Work to complete: Scan the records for the string "onto"; copy each line where it occurs.

Records to process:
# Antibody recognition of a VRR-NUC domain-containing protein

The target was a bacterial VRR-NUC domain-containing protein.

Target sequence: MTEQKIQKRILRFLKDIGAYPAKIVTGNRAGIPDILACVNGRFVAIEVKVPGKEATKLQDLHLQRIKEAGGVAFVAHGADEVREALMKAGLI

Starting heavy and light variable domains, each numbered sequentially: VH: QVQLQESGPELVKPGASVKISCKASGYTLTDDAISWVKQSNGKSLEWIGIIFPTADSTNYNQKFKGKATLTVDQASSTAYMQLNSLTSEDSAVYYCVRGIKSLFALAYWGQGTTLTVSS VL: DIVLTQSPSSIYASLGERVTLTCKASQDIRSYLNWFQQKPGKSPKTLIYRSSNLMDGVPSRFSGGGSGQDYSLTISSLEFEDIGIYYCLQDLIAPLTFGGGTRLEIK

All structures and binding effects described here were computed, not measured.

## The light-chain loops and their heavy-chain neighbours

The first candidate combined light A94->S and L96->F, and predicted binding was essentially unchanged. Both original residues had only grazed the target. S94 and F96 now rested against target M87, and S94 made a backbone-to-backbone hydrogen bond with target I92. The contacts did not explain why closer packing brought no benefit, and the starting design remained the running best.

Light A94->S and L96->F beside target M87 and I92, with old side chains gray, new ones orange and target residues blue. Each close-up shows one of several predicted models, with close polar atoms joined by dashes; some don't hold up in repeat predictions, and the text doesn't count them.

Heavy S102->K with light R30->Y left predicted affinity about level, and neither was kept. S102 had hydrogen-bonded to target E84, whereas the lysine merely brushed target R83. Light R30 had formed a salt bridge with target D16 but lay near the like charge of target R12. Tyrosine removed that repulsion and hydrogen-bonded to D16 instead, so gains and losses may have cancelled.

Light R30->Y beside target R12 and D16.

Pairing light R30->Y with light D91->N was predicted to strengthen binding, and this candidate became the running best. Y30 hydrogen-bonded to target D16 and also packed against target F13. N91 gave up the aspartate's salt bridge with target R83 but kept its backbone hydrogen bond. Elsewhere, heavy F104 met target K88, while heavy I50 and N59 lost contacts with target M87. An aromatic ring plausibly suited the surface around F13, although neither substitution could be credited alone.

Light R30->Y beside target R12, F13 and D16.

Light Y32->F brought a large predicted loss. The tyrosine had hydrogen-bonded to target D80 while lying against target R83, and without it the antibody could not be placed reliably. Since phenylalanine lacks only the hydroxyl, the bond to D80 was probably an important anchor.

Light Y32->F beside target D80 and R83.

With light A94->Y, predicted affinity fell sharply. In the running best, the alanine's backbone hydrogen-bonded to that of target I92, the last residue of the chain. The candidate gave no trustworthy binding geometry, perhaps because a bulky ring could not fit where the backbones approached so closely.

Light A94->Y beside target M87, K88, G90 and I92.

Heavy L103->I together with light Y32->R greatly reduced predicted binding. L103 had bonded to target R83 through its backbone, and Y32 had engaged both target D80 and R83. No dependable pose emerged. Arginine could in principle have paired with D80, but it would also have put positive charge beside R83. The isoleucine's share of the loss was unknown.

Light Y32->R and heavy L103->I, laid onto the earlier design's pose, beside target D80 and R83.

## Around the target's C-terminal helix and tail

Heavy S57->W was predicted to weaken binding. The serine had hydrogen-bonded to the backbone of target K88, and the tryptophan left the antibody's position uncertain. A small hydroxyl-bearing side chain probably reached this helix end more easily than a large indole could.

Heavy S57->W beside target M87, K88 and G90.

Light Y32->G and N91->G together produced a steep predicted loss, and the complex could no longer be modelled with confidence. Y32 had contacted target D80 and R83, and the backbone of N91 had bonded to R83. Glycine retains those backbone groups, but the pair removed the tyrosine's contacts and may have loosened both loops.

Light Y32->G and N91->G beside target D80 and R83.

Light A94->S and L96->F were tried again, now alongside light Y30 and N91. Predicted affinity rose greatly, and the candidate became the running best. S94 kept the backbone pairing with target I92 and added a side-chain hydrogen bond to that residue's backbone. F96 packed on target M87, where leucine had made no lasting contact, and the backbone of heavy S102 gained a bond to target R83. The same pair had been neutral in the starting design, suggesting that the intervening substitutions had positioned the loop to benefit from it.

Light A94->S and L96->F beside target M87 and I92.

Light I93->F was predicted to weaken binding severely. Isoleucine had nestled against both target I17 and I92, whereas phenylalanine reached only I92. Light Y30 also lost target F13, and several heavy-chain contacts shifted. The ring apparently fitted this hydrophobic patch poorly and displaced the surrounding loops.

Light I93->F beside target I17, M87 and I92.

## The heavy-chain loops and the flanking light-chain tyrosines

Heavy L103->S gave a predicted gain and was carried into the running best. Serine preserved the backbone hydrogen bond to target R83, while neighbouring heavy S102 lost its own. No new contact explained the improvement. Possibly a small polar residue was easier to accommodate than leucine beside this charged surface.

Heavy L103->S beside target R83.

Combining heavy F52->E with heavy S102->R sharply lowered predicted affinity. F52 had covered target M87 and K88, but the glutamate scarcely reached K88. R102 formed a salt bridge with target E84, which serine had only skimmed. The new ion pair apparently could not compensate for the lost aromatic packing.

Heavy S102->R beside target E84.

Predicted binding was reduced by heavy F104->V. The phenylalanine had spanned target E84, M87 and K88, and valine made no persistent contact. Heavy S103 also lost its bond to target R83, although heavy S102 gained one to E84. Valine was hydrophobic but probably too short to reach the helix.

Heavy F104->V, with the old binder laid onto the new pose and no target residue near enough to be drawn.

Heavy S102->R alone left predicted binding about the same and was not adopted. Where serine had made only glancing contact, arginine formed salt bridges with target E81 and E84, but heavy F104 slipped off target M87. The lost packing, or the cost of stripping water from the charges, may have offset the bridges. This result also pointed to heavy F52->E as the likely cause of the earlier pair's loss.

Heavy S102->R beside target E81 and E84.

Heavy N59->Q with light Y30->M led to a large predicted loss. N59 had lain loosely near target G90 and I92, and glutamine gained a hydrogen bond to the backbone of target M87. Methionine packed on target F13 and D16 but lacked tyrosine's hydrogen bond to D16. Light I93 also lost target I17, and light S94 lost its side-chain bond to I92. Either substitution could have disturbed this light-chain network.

==

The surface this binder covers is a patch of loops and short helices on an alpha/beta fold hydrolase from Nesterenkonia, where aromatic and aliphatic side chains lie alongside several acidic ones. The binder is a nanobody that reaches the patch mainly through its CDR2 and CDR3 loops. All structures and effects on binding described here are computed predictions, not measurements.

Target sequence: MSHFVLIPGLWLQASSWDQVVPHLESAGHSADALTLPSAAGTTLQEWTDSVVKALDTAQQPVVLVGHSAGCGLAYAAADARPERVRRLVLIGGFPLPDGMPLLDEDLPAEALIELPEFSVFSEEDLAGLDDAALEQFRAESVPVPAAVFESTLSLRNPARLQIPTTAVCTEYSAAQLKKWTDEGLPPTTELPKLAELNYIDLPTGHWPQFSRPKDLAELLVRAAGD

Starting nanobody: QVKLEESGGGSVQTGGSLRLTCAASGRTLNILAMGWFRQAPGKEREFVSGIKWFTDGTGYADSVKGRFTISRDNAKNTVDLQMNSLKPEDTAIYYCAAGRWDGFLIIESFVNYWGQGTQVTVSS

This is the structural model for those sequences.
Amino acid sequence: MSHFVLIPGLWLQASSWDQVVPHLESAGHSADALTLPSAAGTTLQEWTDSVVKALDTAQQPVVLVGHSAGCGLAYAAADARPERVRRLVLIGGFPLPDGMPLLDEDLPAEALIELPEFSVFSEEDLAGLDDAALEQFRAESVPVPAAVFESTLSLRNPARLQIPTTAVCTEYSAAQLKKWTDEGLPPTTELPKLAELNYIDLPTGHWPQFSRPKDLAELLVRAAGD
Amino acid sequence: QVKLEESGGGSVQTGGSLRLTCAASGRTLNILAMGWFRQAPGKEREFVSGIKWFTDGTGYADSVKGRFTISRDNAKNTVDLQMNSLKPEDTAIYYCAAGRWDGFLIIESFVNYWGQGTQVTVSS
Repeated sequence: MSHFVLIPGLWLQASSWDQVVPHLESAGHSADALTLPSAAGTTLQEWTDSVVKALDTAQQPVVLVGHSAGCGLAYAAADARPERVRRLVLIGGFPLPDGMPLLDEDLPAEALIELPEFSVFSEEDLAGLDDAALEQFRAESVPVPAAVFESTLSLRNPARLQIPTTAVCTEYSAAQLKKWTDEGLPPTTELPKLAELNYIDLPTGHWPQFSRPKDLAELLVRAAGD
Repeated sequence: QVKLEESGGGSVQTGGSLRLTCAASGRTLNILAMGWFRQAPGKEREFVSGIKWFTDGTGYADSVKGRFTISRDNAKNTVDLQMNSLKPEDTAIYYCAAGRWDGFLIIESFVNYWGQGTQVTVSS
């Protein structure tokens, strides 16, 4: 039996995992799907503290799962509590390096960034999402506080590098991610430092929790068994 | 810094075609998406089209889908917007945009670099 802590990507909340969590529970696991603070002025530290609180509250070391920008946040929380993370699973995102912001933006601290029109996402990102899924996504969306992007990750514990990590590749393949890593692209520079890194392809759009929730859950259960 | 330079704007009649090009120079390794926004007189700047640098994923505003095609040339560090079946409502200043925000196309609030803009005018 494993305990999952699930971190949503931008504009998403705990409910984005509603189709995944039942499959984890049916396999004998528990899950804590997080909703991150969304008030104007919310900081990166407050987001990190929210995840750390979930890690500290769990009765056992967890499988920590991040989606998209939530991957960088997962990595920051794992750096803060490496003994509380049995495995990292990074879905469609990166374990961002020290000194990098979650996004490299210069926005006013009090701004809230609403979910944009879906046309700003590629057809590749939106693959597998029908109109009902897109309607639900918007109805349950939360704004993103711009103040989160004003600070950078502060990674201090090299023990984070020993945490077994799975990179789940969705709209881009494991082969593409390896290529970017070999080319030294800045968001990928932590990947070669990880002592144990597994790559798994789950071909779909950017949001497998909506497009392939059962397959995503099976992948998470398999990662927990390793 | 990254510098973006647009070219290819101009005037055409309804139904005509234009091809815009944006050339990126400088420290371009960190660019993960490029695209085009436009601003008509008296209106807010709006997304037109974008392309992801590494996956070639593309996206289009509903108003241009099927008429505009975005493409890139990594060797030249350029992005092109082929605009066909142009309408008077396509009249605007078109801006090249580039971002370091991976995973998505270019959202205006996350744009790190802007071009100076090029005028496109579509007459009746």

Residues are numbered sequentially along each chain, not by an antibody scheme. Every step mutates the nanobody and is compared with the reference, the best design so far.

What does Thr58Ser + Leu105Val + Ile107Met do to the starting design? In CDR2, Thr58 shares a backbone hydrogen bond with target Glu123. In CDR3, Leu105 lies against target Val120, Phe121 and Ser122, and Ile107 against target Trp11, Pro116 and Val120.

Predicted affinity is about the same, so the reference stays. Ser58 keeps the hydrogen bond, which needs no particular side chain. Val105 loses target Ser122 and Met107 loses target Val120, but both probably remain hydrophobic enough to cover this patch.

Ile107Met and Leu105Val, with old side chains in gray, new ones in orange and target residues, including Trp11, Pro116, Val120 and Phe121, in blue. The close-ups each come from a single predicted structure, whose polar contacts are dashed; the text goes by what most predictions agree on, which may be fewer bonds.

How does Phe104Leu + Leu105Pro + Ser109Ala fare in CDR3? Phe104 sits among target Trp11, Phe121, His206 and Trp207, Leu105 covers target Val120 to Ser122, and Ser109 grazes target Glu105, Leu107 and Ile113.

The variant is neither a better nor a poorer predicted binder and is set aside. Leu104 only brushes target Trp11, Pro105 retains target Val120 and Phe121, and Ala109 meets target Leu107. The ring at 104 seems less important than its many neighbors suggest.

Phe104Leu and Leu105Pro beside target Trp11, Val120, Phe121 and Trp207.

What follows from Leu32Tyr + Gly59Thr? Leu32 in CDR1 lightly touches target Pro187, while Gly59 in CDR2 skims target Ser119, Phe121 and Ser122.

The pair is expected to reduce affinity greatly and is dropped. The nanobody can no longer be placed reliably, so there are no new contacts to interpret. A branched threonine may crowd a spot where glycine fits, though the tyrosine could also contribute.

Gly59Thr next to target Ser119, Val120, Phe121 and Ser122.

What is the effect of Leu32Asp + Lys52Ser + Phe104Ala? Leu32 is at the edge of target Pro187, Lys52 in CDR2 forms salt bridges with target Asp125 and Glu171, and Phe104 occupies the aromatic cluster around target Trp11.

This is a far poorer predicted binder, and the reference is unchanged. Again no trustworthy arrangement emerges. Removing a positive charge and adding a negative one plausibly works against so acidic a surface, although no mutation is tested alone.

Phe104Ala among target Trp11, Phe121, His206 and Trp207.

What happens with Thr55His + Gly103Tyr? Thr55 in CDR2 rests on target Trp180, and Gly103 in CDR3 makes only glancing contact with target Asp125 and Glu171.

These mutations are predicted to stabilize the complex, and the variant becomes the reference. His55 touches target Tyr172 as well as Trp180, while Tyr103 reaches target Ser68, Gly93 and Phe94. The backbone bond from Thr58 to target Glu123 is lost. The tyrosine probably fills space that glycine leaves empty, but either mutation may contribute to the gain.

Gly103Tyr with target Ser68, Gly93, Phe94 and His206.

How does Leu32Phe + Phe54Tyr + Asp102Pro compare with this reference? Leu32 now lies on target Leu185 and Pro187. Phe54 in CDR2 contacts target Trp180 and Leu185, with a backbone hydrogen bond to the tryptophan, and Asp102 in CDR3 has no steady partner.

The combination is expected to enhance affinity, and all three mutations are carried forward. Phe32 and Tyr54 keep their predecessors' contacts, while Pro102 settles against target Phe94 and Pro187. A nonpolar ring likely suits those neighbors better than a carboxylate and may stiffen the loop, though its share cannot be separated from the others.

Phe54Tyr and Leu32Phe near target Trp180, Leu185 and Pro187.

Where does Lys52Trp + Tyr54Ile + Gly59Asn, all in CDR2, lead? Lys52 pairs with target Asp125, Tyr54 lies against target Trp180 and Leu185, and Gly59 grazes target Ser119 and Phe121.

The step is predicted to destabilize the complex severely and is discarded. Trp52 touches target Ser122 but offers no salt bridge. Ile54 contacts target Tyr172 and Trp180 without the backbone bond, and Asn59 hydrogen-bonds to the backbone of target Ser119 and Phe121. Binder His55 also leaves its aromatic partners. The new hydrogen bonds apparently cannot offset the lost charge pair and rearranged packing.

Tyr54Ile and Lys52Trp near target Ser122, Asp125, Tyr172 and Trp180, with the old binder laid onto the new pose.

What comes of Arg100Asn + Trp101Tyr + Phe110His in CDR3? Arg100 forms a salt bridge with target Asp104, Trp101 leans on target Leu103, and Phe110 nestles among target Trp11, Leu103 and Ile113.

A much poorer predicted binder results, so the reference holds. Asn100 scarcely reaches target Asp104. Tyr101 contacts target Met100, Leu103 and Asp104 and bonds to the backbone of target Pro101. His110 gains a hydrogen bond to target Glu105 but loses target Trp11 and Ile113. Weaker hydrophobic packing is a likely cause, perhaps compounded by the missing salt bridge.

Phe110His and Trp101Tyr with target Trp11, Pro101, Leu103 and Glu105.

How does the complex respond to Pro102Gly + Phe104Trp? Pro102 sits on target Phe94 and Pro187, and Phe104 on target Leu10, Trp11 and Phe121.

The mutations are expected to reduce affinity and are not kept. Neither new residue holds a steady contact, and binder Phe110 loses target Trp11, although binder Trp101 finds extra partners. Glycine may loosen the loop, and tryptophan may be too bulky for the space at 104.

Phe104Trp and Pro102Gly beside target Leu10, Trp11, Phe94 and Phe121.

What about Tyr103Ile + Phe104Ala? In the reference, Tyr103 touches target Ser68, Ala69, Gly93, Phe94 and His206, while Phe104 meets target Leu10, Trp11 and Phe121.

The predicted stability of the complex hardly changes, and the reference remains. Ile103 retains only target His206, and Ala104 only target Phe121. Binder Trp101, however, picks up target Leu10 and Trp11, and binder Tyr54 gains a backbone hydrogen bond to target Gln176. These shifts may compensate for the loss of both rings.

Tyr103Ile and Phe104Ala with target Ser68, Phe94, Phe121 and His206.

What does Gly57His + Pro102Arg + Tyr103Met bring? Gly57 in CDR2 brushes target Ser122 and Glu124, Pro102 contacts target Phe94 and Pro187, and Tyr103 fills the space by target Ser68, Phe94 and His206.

Response:
Light Y32->R and heavy L103->I, laid onto the earlier design's pose, beside target D80 and R83.
Heavy F104->V, with the old binder laid onto the new pose and no target residue near enough to be drawn.
Tyr54Ile and Lys52Trp near target Ser122, Asp125, Tyr172 and Trp180, with the old binder laid onto the new pose.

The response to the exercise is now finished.